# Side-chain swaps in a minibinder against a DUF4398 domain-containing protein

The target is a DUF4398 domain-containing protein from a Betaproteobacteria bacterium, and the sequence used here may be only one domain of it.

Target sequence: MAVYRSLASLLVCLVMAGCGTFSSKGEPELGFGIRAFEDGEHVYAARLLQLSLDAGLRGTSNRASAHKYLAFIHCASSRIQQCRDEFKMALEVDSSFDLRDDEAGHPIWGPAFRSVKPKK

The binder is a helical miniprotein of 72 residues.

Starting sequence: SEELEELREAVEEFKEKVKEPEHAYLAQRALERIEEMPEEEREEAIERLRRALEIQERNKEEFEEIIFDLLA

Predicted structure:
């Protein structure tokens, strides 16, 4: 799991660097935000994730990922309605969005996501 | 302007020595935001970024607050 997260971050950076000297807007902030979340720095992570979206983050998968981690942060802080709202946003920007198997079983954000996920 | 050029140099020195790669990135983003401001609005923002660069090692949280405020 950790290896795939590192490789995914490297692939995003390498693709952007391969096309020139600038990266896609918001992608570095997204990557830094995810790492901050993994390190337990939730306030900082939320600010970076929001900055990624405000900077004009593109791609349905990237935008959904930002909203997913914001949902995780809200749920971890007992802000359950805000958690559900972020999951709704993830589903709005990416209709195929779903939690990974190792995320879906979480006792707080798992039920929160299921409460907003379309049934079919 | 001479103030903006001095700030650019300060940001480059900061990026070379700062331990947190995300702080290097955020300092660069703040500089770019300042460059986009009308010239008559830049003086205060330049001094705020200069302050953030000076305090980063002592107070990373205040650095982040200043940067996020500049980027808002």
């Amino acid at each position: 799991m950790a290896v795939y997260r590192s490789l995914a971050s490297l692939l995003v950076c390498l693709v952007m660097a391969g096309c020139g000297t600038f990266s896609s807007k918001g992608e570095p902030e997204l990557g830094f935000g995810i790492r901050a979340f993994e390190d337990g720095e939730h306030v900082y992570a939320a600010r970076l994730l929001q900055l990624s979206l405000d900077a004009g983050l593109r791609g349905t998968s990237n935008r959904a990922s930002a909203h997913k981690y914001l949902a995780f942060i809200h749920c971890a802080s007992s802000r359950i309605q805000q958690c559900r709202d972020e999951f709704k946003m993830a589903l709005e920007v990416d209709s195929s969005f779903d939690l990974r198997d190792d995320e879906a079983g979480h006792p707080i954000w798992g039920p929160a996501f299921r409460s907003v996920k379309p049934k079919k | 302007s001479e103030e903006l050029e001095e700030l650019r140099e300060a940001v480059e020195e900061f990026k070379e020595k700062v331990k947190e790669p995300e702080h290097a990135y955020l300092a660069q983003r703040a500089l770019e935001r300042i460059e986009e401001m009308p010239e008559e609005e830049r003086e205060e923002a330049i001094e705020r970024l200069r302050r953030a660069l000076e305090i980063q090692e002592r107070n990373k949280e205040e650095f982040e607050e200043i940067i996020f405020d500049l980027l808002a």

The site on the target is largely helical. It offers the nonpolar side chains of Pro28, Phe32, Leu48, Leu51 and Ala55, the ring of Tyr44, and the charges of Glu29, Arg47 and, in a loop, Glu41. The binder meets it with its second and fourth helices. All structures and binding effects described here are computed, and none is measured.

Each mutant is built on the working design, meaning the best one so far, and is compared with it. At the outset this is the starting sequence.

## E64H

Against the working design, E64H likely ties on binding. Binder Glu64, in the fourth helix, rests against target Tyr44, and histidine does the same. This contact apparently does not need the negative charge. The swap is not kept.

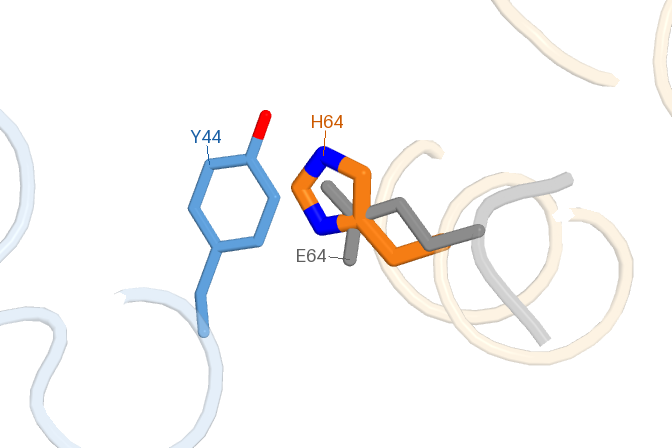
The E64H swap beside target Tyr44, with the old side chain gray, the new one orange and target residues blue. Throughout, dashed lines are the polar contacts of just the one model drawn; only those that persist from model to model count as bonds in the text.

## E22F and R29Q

# # # # #

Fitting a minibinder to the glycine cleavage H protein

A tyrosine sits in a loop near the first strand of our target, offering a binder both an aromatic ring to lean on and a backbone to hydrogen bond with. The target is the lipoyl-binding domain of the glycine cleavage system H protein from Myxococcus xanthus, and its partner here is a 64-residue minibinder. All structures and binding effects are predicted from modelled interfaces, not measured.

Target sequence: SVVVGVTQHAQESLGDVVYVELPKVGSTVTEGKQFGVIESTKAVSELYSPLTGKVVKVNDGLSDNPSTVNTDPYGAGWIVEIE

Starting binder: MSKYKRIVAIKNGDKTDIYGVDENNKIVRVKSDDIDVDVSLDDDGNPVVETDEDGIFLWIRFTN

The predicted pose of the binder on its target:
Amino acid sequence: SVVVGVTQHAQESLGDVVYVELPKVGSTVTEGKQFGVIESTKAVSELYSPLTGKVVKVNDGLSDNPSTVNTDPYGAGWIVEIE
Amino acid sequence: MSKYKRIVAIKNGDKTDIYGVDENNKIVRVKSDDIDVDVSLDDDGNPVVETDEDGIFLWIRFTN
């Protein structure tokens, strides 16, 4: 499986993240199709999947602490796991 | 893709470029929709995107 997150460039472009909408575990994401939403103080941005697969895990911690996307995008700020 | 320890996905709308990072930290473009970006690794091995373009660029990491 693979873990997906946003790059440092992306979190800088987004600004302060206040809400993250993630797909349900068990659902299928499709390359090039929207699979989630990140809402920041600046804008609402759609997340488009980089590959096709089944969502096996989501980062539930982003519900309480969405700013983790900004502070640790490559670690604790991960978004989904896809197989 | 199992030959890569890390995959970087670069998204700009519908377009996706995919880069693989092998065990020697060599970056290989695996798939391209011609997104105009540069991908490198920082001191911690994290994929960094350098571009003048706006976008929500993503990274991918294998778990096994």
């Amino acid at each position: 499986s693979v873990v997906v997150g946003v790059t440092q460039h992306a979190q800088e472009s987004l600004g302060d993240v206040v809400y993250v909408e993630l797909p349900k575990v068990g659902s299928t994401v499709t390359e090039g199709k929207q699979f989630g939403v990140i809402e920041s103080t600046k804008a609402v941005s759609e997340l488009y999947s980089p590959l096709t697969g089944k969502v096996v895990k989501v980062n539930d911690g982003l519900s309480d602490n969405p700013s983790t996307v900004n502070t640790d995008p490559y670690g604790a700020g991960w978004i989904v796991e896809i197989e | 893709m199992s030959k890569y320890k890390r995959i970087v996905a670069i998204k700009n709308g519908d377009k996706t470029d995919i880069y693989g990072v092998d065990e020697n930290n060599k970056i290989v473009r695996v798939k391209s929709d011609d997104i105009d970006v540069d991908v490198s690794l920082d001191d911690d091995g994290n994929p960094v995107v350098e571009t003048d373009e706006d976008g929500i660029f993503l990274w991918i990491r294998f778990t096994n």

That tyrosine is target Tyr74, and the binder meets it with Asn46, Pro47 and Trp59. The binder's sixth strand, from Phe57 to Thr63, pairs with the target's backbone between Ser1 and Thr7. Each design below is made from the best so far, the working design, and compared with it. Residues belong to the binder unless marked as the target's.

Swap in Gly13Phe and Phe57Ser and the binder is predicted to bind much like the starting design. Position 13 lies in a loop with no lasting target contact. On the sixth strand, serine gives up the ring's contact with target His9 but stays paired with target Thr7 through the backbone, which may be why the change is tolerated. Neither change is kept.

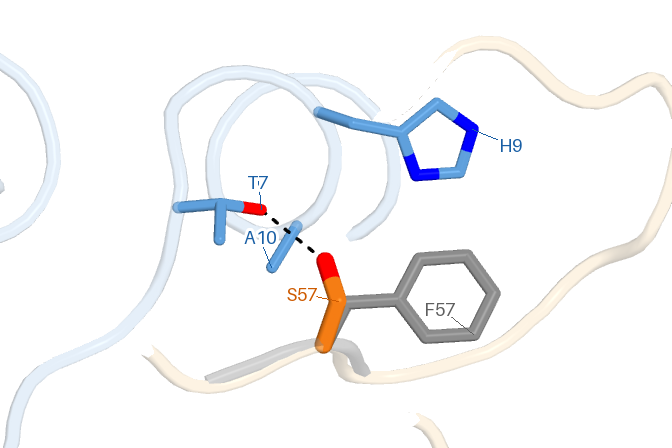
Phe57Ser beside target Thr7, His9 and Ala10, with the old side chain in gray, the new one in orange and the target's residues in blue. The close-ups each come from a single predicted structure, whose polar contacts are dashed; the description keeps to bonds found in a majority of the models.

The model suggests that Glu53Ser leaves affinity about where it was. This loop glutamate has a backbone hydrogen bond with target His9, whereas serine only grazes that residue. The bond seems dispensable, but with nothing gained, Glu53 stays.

# # # # #

Starting with the line that has "Swap in Gly13Phe" and ending with the line that has "The model suggests", repeat the lines above exactly, omitting every picture.

Swap in Gly13Phe and Phe57Ser and the binder is predicted to bind much like the starting design. Position 13 lies in a loop with no lasting target contact. On the sixth strand, serine gives up the ring's contact with target His9 but stays paired with target Thr7 through the backbone, which may be why the change is tolerated. Neither change is kept.

Phe57Ser beside target Thr7, His9 and Ala10, with the old side chain in gray, the new one in orange and the target's residues in blue. The close-ups each come from a single predicted structure, whose polar contacts are dashed; the description keeps to bonds found in a majority of the models.

The model suggests that Glu53Ser leaves affinity about where it was. This loop glutamate has a backbone hydrogen bond with target His9, whereas serine only grazes that residue. The bond seems dispensable, but with nothing gained, Glu53 stays.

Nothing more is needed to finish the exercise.